[ASSIGNED TASK] After locating "A: It performs", return its line and all lines that follow through the end of the listing below, exactly; leave out pictures.

[RECORDS TO PROCESS]
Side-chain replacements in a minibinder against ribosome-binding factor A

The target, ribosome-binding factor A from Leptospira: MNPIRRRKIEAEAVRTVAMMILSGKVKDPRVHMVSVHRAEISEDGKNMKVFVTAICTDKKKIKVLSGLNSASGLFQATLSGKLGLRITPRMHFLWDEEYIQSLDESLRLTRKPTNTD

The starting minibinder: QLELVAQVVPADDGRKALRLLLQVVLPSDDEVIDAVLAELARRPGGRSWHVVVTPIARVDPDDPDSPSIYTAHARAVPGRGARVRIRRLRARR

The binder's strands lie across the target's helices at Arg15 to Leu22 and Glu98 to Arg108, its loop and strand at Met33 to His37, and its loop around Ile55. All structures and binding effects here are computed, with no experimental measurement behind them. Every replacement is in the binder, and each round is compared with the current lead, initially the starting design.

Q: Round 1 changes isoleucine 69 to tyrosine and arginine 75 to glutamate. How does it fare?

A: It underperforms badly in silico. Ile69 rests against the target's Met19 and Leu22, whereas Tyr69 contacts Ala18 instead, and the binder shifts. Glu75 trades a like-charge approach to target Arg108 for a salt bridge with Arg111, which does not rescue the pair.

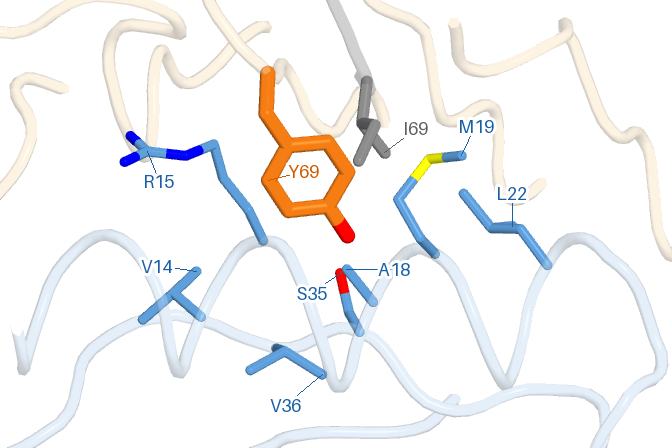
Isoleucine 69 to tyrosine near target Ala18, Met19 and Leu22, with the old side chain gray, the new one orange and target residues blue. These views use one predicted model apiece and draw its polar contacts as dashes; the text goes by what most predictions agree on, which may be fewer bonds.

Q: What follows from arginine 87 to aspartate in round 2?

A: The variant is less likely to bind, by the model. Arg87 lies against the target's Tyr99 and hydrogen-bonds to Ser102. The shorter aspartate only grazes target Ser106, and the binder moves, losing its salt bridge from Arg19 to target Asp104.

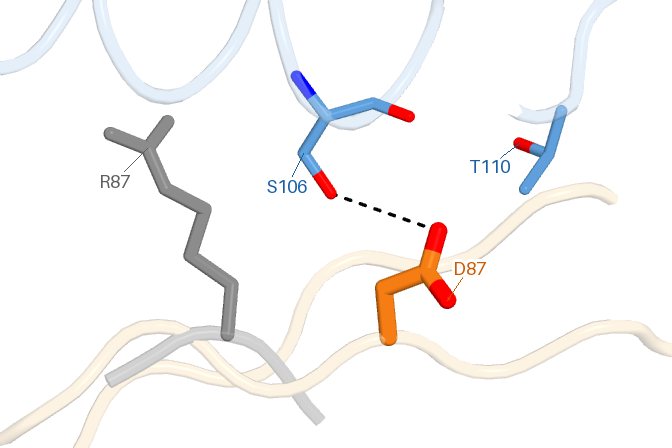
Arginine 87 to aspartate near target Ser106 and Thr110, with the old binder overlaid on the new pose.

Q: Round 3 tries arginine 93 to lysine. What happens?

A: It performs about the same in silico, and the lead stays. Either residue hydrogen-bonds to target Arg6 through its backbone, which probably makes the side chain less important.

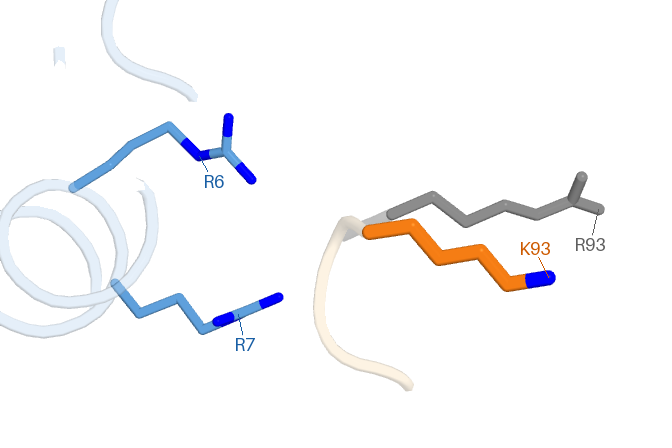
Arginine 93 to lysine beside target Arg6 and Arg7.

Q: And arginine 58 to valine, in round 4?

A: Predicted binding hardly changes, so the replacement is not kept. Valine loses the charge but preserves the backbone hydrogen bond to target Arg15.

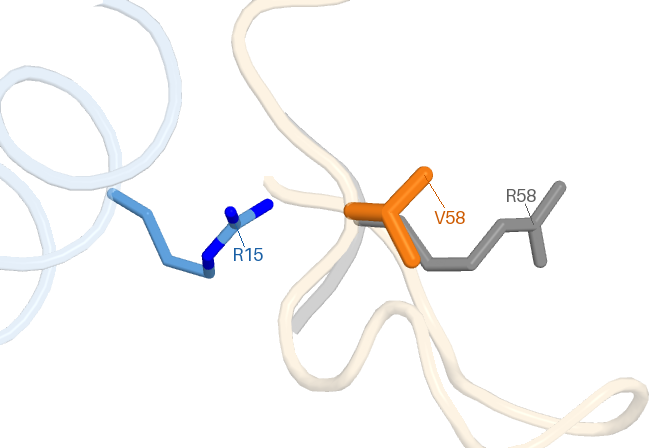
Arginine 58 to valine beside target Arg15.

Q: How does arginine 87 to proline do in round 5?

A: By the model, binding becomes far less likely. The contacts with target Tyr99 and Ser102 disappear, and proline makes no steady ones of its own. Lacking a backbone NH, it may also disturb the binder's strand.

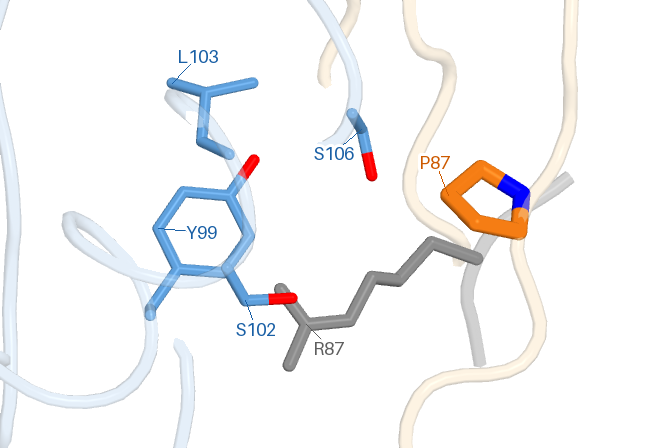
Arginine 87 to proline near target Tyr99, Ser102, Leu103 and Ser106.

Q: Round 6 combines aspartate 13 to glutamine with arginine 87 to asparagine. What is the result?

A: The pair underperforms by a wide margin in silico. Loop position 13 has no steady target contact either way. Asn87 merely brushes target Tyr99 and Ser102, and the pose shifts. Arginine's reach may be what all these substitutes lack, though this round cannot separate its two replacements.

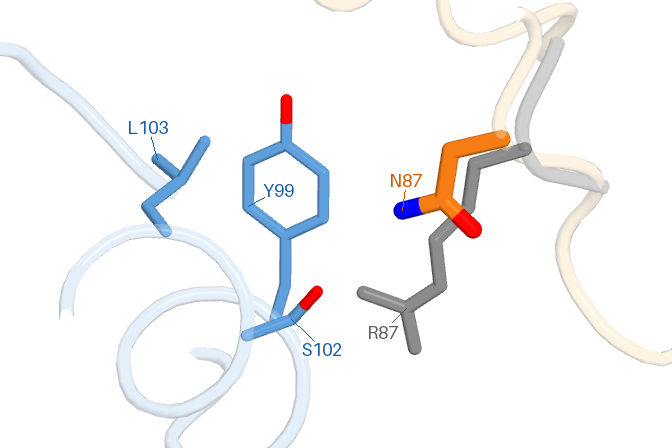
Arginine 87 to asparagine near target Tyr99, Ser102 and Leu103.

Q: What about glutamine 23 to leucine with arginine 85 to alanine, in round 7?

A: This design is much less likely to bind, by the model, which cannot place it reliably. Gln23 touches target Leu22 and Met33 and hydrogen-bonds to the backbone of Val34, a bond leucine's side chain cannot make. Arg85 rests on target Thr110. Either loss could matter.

[WRITTEN SOLUTION]
A: It performs about the same in silico, and the lead stays. Either residue hydrogen-bonds to target Arg6 through its backbone, which probably makes the side chain less important.

Arginine 93 to lysine beside target Arg6 and Arg7.

Q: And arginine 58 to valine, in round 4?

A: Predicted binding hardly changes, so the replacement is not kept. Valine loses the charge but preserves the backbone hydrogen bond to target Arg15.

Arginine 58 to valine beside target Arg15.

Q: How does arginine 87 to proline do in round 5?

A: By the model, binding becomes far less likely. The contacts with target Tyr99 and Ser102 disappear, and proline makes no steady ones of its own. Lacking a backbone NH, it may also disturb the binder's strand.

Arginine 87 to proline near target Tyr99, Ser102, Leu103 and Ser106.

Q: Round 6 combines aspartate 13 to glutamine with arginine 87 to asparagine. What is the result?

A: The pair underperforms by a wide margin in silico. Loop position 13 has no steady target contact either way. Asn87 merely brushes target Tyr99 and Ser102, and the pose shifts. Arginine's reach may be what all these substitutes lack, though this round cannot separate its two replacements.

Arginine 87 to asparagine near target Tyr99, Ser102 and Leu103.

Q: What about glutamine 23 to leucine with arginine 85 to alanine, in round 7?

A: This design is much less likely to bind, by the model, which cannot place it reliably. Gln23 touches target Leu22 and Met33 and hydrogen-bonds to the backbone of Val34, a bond leucine's side chain cannot make. Arg85 rests on target Thr110. Either loss could matter.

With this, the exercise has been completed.